ARKANSAS CITY, Kansas — If you think you might pregnant, and you don’t have the money to buy a pregnancy test, Family Life Services will give you one for free.
But first, you’ll have to answer a few questions.
“If they don’t have a support system, if their significant other or the assumed father is nowhere around — that automatically flags to us they’re already abortion-vulnerable,” said Marlana Mills, the organization’s executive director.
“Then,” she said, “the question that we ask prior to doing the pregnancy test is, ‘If this is positive today, what would be your decision? Are you thinking of abortion?’”
Family Life Services is one of a loose network of crisis pregnancy centers, or what critics call anti-abortion counseling centers. They’re controversial for what detractors see as a bait-and-switch approach that targets vulnerable women seeking abortions and lobbies them to carry their pregnancies to term instead.
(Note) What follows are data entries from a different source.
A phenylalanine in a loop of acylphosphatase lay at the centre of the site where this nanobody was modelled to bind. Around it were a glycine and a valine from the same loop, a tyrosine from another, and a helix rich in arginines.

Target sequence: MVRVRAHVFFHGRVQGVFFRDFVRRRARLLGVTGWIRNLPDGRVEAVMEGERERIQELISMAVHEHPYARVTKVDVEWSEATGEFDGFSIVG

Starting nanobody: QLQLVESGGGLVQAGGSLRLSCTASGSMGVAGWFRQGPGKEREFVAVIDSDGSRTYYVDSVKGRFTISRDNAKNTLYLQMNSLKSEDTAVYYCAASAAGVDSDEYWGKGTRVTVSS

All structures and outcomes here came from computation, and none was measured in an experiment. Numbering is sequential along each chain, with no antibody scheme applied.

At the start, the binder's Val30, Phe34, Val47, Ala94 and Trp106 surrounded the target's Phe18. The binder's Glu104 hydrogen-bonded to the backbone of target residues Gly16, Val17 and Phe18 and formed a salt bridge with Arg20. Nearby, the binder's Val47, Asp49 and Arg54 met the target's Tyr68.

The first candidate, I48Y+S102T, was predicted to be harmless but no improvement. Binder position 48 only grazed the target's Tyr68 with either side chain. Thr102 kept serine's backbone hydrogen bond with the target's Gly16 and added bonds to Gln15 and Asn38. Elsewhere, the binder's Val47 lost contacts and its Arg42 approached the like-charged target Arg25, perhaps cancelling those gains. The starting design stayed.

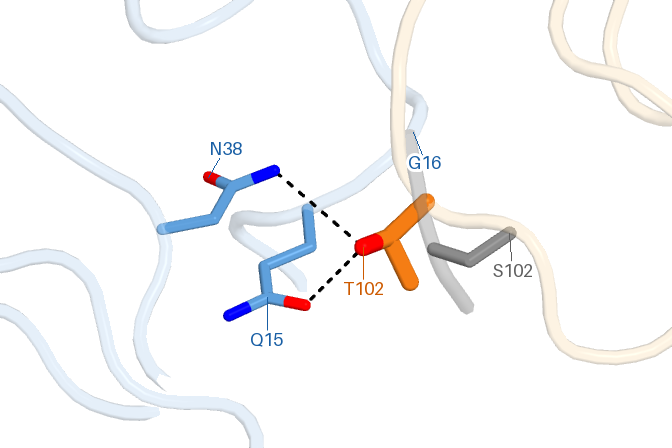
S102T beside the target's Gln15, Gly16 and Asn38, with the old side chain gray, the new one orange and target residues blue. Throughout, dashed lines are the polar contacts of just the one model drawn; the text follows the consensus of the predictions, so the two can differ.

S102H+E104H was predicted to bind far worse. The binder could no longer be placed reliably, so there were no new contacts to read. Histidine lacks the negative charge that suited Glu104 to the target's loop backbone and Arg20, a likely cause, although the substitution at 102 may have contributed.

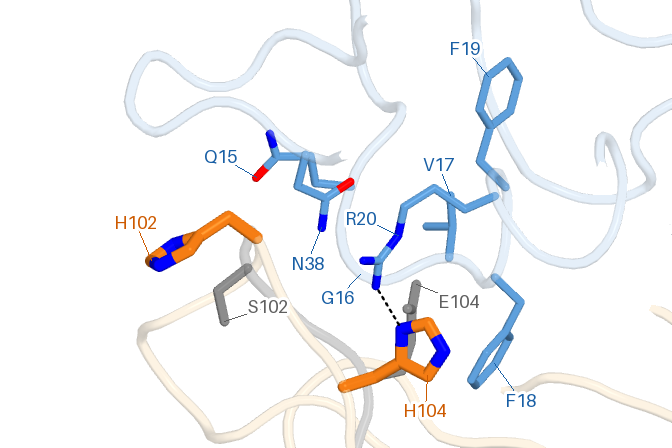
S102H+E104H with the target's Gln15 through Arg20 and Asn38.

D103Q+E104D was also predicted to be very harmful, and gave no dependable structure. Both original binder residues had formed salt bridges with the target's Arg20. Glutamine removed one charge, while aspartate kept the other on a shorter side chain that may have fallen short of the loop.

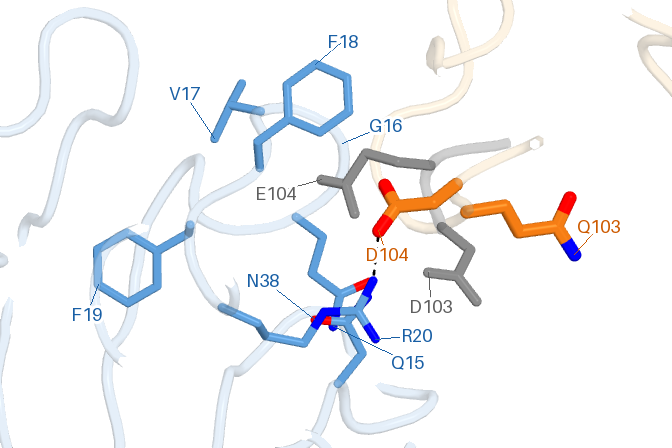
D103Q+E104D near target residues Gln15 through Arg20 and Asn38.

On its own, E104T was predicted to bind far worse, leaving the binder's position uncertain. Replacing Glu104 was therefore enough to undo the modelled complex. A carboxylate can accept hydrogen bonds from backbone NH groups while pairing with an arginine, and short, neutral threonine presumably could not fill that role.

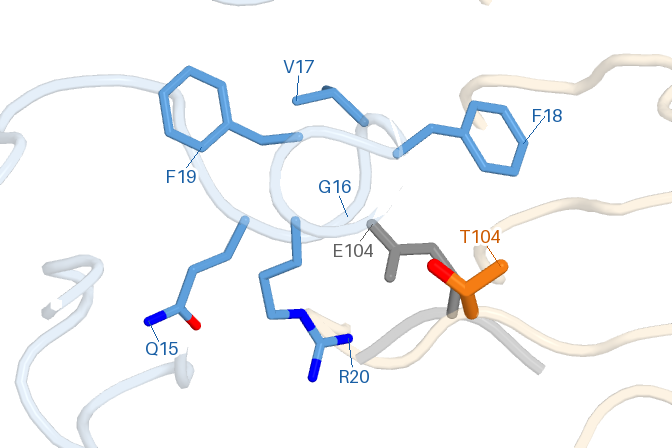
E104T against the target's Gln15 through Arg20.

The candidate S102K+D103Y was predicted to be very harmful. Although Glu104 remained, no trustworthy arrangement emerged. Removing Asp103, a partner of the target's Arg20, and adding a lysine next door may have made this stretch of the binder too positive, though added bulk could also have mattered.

Now, in a post-Roe Kansas — where abortion opponents faced a stunning defeat last summer — some lawmakers want to funnel millions of public dollars into those centers across the state.
That would amount to a significant taxpayer-funded investment in places like Family Life Services, whose sign advertises prenatal education, adoption services and guidance. A baby doll looks out the window onto the main drag of this Kansas town, a few miles from the Oklahoma border. Three-dimensional models of fetuses sit on display by the reception desk.
Anyone who’s pregnant or who has a young infant can come here, but the center aims to reach people dealing with unintended pregnancies.
“That’s really what we strive to do — to support and encourage people that find themselves in a hard spot,” said Krysta Wood, the center’s pregnancy education case manager.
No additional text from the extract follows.